Problem details - Print word for word the first line of the records below and every following line through the one containing "In silico complex, binder"; print nothing else.

::: Records to process

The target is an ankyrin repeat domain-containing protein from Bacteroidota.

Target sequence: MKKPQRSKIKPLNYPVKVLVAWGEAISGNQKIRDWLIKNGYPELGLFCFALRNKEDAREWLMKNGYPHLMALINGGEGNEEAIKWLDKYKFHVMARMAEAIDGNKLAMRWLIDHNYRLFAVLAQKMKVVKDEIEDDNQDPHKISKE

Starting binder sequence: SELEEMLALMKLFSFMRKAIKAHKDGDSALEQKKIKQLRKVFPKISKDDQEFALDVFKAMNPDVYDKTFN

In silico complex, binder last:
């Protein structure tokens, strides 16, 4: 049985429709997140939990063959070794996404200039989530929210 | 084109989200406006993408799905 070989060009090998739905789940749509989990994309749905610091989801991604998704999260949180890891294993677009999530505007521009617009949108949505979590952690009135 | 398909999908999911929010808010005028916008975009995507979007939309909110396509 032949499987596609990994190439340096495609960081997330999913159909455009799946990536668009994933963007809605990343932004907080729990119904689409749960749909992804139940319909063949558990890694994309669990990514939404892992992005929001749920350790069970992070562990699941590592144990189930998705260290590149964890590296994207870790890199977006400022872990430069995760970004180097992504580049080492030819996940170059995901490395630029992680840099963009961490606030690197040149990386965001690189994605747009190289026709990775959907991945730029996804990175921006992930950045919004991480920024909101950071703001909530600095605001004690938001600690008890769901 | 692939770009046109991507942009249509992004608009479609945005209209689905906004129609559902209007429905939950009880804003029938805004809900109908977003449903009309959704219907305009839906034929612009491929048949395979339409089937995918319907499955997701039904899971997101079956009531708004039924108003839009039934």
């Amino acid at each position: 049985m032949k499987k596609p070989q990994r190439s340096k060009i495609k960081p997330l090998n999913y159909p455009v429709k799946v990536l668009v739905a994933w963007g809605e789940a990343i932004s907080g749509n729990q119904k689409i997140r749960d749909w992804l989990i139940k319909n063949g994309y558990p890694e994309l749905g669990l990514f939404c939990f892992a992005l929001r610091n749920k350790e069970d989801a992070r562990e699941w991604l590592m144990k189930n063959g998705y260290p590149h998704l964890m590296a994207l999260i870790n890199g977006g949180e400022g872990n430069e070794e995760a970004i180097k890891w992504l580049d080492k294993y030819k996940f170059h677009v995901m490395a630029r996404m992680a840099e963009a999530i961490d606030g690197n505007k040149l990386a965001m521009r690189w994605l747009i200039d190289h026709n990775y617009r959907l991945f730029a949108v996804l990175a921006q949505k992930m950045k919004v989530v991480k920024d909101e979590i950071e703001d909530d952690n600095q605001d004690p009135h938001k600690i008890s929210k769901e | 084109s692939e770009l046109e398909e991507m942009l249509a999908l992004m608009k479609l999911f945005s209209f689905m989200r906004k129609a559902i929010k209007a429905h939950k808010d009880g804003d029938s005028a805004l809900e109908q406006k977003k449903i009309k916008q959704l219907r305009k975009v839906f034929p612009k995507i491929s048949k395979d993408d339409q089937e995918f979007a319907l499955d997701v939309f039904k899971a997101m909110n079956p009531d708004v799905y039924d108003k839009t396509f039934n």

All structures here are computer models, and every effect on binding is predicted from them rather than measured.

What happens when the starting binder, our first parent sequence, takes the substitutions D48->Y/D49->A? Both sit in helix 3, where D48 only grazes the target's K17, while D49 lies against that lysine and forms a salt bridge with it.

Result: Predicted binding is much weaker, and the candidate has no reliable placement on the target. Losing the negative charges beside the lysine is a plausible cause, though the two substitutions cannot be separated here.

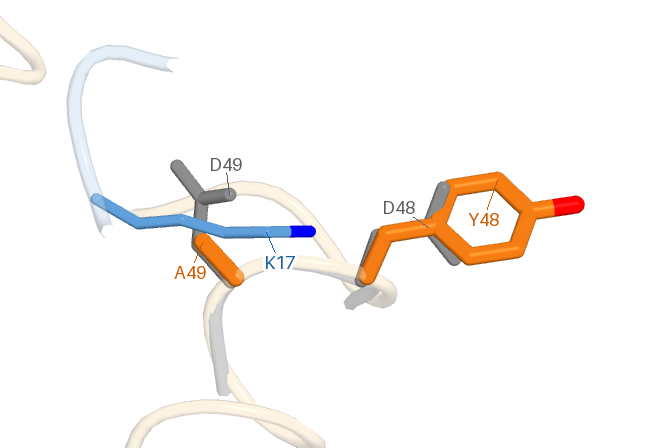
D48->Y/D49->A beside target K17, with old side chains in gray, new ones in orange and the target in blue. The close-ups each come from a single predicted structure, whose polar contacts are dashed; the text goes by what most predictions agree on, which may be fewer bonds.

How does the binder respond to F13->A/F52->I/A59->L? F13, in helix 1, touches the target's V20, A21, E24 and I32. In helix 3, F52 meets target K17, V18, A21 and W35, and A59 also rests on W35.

::::::

Solution to the exercise -
The target is an ankyrin repeat domain-containing protein from Bacteroidota.

Target sequence: MKKPQRSKIKPLNYPVKVLVAWGEAISGNQKIRDWLIKNGYPELGLFCFALRNKEDAREWLMKNGYPHLMALINGGEGNEEAIKWLDKYKFHVMARMAEAIDGNKLAMRWLIDHNYRLFAVLAQKMKVVKDEIEDDNQDPHKISKE

Starting binder sequence: SELEEMLALMKLFSFMRKAIKAHKDGDSALEQKKIKQLRKVFPKISKDDQEFALDVFKAMNPDVYDKTFN

In silico complex, binder last:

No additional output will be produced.